(Collection entries)

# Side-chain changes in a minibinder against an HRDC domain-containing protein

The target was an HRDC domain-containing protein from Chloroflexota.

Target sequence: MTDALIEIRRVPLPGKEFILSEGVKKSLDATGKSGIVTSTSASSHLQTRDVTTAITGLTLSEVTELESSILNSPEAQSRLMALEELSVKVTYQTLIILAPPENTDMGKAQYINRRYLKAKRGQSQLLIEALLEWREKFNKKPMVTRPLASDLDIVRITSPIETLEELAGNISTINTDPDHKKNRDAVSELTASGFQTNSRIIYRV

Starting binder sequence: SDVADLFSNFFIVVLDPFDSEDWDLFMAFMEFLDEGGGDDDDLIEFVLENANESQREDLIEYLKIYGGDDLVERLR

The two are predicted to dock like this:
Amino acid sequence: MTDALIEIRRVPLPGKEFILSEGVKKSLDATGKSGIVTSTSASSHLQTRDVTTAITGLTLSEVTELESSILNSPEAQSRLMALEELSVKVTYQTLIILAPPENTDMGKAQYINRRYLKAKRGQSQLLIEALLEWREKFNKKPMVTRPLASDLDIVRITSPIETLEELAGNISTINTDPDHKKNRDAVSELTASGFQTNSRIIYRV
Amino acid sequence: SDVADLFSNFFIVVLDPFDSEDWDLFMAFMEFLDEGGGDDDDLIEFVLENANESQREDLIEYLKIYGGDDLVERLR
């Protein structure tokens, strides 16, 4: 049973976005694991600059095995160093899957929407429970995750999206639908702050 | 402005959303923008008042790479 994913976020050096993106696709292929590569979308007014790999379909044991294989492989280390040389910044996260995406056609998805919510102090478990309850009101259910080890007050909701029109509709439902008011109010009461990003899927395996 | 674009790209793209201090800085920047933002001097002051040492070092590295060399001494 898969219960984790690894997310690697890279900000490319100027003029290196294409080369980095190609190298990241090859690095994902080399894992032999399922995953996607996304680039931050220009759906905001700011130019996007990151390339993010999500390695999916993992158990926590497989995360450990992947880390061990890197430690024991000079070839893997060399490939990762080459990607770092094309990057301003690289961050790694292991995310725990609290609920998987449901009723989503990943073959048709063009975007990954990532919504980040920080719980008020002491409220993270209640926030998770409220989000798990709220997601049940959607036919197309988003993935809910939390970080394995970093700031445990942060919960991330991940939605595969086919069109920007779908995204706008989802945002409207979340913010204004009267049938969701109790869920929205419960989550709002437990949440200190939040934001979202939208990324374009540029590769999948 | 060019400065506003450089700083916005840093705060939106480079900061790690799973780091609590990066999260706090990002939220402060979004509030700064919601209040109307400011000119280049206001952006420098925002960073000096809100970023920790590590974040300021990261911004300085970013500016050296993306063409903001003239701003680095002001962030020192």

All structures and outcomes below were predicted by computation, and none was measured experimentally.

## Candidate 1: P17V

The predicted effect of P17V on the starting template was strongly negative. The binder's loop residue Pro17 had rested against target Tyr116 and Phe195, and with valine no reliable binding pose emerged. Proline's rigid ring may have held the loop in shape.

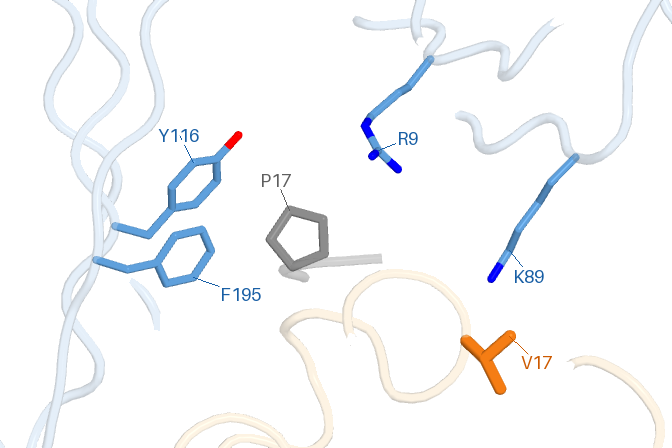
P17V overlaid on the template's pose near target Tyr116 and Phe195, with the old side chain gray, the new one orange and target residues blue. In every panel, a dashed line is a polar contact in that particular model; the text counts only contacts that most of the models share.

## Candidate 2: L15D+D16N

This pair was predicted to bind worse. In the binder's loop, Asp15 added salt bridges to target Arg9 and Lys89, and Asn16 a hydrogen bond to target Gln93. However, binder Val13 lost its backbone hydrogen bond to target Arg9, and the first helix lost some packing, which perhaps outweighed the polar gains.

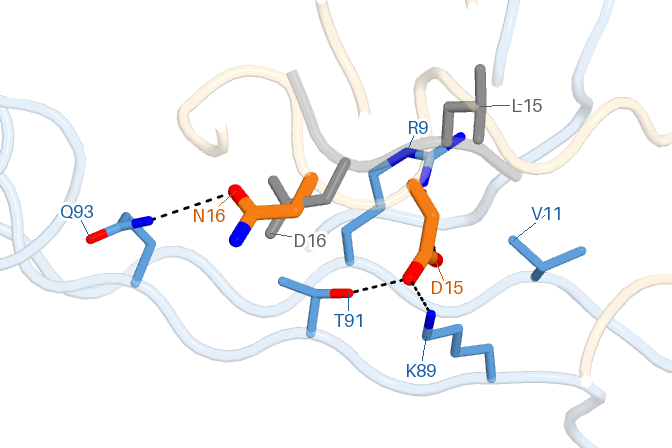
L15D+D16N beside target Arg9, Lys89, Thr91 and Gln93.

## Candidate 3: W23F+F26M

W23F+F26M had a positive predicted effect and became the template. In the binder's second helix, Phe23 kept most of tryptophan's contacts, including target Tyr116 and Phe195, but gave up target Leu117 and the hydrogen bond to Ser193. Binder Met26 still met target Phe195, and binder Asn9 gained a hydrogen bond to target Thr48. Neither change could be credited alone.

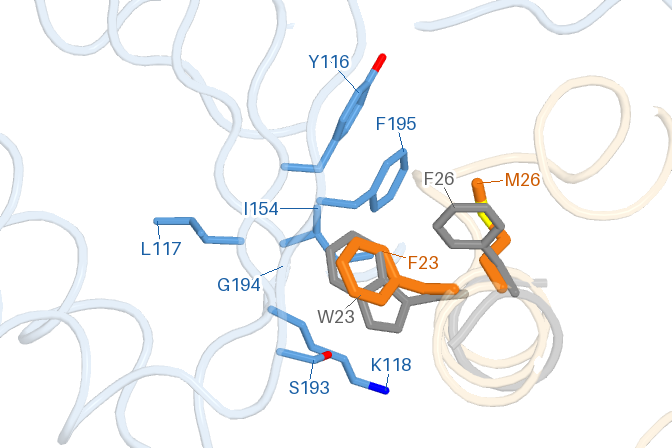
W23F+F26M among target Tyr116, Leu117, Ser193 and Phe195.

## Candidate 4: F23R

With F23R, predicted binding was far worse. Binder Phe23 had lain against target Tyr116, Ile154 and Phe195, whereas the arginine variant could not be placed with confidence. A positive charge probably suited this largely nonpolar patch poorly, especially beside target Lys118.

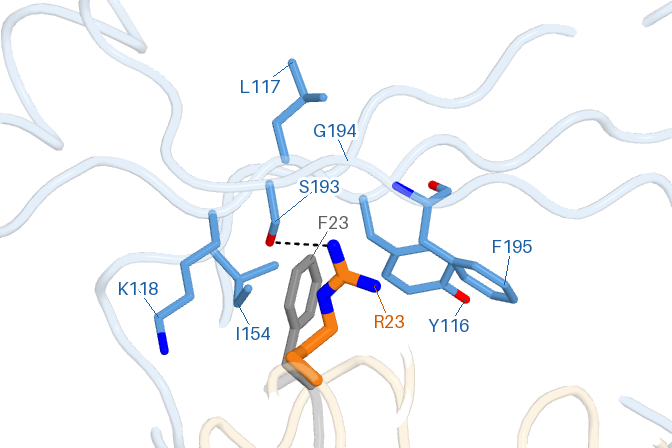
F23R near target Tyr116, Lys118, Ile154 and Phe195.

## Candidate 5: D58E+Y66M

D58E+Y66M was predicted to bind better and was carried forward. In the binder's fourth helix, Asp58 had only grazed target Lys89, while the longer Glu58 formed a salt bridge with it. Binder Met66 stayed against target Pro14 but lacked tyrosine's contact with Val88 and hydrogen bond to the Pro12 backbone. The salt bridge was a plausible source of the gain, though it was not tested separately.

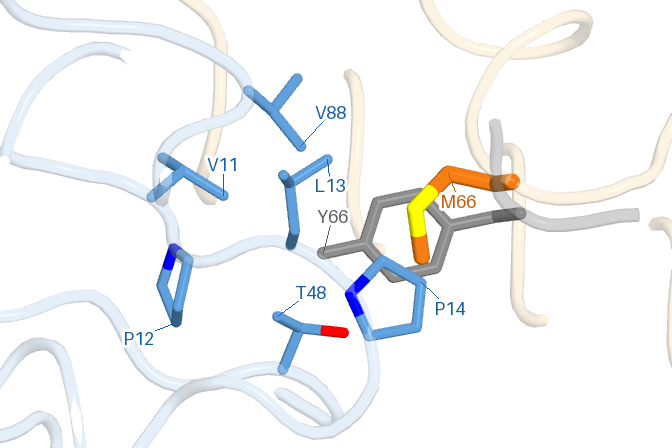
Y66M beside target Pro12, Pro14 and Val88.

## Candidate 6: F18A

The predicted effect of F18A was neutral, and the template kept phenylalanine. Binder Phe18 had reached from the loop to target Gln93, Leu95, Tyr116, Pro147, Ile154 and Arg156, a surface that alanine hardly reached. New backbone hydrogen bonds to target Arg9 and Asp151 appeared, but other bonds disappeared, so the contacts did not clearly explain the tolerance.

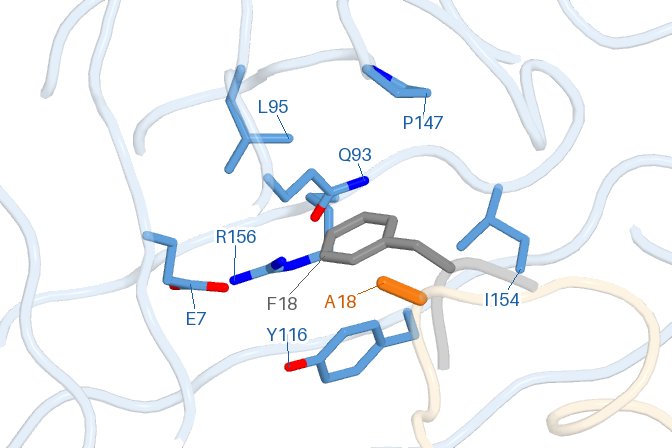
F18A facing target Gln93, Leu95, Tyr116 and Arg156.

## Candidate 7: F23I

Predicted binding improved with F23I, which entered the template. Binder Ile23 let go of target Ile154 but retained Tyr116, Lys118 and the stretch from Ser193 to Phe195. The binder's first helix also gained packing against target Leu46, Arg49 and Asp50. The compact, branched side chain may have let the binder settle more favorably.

---

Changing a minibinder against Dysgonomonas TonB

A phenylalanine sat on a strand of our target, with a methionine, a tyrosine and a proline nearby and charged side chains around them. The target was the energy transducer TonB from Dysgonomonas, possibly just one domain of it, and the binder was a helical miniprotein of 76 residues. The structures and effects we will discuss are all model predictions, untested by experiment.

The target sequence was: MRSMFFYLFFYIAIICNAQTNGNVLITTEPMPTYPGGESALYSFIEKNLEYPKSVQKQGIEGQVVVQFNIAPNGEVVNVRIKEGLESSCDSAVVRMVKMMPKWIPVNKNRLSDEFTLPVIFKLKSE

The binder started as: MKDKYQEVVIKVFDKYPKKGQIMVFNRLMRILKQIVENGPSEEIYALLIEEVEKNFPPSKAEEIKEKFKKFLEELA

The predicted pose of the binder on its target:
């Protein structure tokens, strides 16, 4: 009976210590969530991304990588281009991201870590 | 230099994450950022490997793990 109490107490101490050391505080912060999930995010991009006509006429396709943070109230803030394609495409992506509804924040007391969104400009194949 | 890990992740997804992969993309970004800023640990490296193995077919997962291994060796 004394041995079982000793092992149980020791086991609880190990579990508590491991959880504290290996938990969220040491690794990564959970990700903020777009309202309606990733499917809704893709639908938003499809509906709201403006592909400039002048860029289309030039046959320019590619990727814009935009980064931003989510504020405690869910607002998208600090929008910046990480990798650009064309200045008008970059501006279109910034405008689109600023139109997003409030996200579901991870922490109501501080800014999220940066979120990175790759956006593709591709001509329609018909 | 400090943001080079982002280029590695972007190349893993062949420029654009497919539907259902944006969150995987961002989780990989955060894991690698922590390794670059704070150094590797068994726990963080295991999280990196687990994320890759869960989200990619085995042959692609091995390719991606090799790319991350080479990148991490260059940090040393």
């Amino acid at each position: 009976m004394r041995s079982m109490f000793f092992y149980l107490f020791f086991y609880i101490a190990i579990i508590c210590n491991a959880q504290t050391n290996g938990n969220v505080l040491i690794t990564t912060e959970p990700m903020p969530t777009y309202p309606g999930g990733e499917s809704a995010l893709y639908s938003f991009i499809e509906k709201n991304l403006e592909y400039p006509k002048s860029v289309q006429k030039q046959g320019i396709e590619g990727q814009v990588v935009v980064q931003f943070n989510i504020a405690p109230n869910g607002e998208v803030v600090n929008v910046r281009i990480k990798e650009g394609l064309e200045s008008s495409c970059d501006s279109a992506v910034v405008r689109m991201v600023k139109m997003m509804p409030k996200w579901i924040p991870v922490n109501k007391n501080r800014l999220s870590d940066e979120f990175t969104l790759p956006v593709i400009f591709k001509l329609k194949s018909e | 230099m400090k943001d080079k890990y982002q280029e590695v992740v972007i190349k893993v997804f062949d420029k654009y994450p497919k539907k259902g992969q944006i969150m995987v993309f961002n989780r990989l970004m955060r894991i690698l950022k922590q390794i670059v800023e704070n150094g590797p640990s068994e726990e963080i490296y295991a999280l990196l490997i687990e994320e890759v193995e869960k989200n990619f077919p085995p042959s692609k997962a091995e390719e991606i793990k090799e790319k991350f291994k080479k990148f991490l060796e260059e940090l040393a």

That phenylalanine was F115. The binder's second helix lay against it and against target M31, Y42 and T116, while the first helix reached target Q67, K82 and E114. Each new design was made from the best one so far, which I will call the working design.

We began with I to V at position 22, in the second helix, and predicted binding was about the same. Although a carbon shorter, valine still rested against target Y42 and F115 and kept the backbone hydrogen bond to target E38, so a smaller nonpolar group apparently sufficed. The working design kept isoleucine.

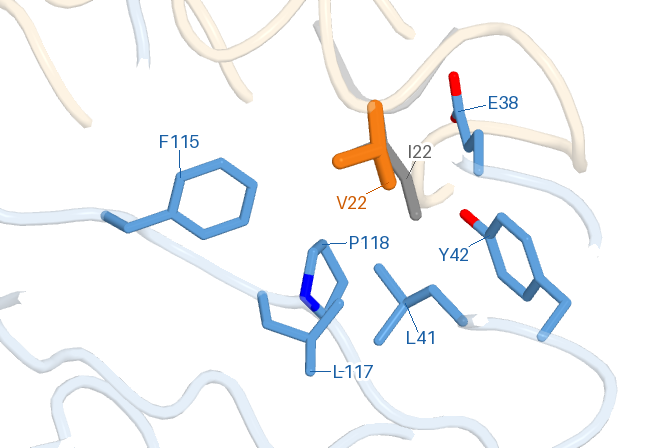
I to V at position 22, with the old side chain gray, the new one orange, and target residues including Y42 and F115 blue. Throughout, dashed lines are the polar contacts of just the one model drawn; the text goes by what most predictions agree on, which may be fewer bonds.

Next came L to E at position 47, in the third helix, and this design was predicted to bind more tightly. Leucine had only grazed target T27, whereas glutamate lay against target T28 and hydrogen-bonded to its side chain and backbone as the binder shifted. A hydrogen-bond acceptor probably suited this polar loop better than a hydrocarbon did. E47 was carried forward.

--

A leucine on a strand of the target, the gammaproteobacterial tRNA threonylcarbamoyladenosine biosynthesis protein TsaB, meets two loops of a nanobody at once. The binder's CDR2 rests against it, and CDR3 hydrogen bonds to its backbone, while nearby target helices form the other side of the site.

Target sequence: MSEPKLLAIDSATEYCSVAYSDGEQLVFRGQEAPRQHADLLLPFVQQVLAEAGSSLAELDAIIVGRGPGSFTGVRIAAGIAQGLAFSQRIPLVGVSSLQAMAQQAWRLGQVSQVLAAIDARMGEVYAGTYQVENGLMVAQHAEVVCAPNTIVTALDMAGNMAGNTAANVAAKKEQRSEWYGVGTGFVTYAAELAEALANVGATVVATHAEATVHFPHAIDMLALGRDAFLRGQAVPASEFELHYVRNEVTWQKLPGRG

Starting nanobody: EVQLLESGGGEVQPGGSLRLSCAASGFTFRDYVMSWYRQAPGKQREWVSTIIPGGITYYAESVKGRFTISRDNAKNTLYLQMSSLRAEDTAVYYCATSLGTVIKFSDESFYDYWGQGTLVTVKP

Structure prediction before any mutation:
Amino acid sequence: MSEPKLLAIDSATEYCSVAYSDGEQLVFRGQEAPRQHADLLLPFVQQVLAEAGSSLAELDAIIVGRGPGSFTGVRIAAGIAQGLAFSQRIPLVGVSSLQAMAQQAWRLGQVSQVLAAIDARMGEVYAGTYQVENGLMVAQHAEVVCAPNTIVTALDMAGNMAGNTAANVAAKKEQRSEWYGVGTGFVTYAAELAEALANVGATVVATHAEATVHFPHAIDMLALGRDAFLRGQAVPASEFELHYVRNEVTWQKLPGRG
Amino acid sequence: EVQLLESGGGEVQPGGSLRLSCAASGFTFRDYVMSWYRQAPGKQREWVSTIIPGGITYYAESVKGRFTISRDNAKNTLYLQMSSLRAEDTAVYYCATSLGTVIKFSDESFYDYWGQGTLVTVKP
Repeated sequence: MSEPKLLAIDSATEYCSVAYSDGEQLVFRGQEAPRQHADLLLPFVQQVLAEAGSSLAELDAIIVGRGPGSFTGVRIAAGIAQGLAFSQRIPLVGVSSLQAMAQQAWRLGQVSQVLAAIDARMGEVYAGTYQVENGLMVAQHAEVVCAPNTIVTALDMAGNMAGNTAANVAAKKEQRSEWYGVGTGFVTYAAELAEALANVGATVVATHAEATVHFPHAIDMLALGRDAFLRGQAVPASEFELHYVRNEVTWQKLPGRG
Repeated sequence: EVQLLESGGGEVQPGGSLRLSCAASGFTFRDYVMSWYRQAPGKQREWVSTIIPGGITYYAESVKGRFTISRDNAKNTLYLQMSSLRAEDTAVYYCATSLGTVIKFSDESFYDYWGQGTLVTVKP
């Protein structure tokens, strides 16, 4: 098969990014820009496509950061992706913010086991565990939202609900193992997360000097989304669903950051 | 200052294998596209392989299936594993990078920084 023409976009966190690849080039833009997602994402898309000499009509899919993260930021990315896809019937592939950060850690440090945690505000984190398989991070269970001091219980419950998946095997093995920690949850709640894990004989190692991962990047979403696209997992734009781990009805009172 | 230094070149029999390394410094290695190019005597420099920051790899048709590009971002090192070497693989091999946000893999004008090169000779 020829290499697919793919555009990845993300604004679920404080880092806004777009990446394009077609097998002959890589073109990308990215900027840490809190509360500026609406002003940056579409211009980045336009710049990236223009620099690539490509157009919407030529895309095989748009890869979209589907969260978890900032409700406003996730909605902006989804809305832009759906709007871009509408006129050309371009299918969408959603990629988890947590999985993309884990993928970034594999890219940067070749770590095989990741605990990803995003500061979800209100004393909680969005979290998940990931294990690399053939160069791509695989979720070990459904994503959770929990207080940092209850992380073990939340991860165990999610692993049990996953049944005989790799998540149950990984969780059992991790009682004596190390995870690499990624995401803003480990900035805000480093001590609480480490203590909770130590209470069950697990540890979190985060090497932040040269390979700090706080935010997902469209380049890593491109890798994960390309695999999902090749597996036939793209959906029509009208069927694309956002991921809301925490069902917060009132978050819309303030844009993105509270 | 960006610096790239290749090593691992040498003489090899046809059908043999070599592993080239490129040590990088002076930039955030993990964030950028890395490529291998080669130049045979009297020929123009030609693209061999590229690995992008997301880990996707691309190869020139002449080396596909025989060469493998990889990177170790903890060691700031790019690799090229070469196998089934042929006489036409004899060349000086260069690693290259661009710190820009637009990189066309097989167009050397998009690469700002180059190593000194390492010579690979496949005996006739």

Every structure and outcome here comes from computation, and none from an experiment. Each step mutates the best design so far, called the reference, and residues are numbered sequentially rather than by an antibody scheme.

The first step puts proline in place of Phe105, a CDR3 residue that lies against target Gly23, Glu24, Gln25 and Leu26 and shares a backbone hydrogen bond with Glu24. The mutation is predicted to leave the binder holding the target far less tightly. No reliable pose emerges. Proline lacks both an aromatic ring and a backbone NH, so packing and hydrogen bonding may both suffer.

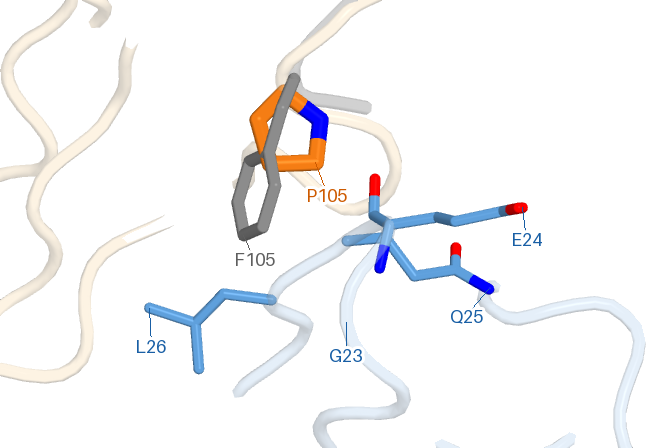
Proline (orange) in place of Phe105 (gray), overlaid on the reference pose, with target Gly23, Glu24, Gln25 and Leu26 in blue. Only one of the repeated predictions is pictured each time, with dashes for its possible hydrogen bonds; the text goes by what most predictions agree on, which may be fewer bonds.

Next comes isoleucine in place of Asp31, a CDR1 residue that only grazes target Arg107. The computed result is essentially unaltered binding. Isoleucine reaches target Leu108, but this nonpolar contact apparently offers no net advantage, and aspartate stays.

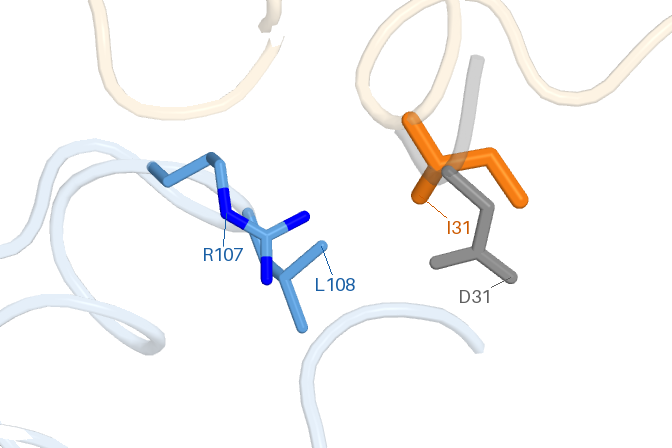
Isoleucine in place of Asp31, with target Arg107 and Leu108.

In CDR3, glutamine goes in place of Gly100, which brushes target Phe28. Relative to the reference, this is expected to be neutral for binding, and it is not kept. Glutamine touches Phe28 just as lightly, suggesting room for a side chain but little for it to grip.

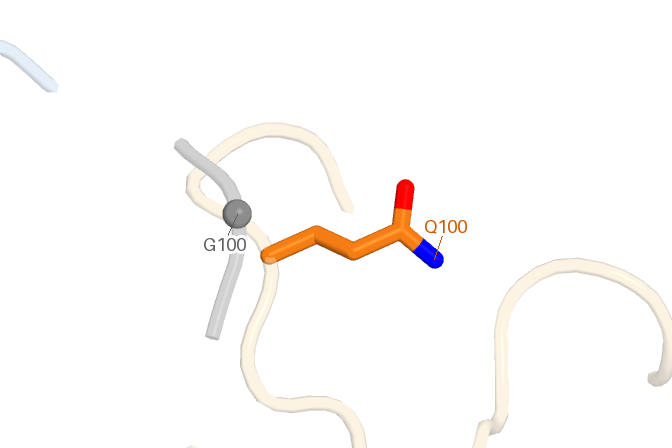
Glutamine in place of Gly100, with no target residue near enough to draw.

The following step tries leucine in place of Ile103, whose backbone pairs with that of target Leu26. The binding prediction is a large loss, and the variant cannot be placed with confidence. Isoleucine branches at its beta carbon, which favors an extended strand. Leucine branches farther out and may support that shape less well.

◆ **Work order**: Using the data above, transcribe exactly the lines between those containing "Every structure and" and "The following step", inclusive, and leave every picture behind.

◆ **Exercise output**:
Every structure and outcome here comes from computation, and none from an experiment. Each step mutates the best design so far, called the reference, and residues are numbered sequentially rather than by an antibody scheme.

The first step puts proline in place of Phe105, a CDR3 residue that lies against target Gly23, Glu24, Gln25 and Leu26 and shares a backbone hydrogen bond with Glu24. The mutation is predicted to leave the binder holding the target far less tightly. No reliable pose emerges. Proline lacks both an aromatic ring and a backbone NH, so packing and hydrogen bonding may both suffer.

Proline (orange) in place of Phe105 (gray), overlaid on the reference pose, with target Gly23, Glu24, Gln25 and Leu26 in blue. Only one of the repeated predictions is pictured each time, with dashes for its possible hydrogen bonds; the text goes by what most predictions agree on, which may be fewer bonds.

Next comes isoleucine in place of Asp31, a CDR1 residue that only grazes target Arg107. The computed result is essentially unaltered binding. Isoleucine reaches target Leu108, but this nonpolar contact apparently offers no net advantage, and aspartate stays.

Isoleucine in place of Asp31, with target Arg107 and Leu108.

In CDR3, glutamine goes in place of Gly100, which brushes target Phe28. Relative to the reference, this is expected to be neutral for binding, and it is not kept. Glutamine touches Phe28 just as lightly, suggesting room for a side chain but little for it to grip.

Glutamine in place of Gly100, with no target residue near enough to draw.

The following step tries leucine in place of Ile103, whose backbone pairs with that of target Leu26. The binding prediction is a large loss, and the variant cannot be placed with confidence. Isoleucine branches at its beta carbon, which favors an extended strand. Leucine branches farther out and may support that shape less well.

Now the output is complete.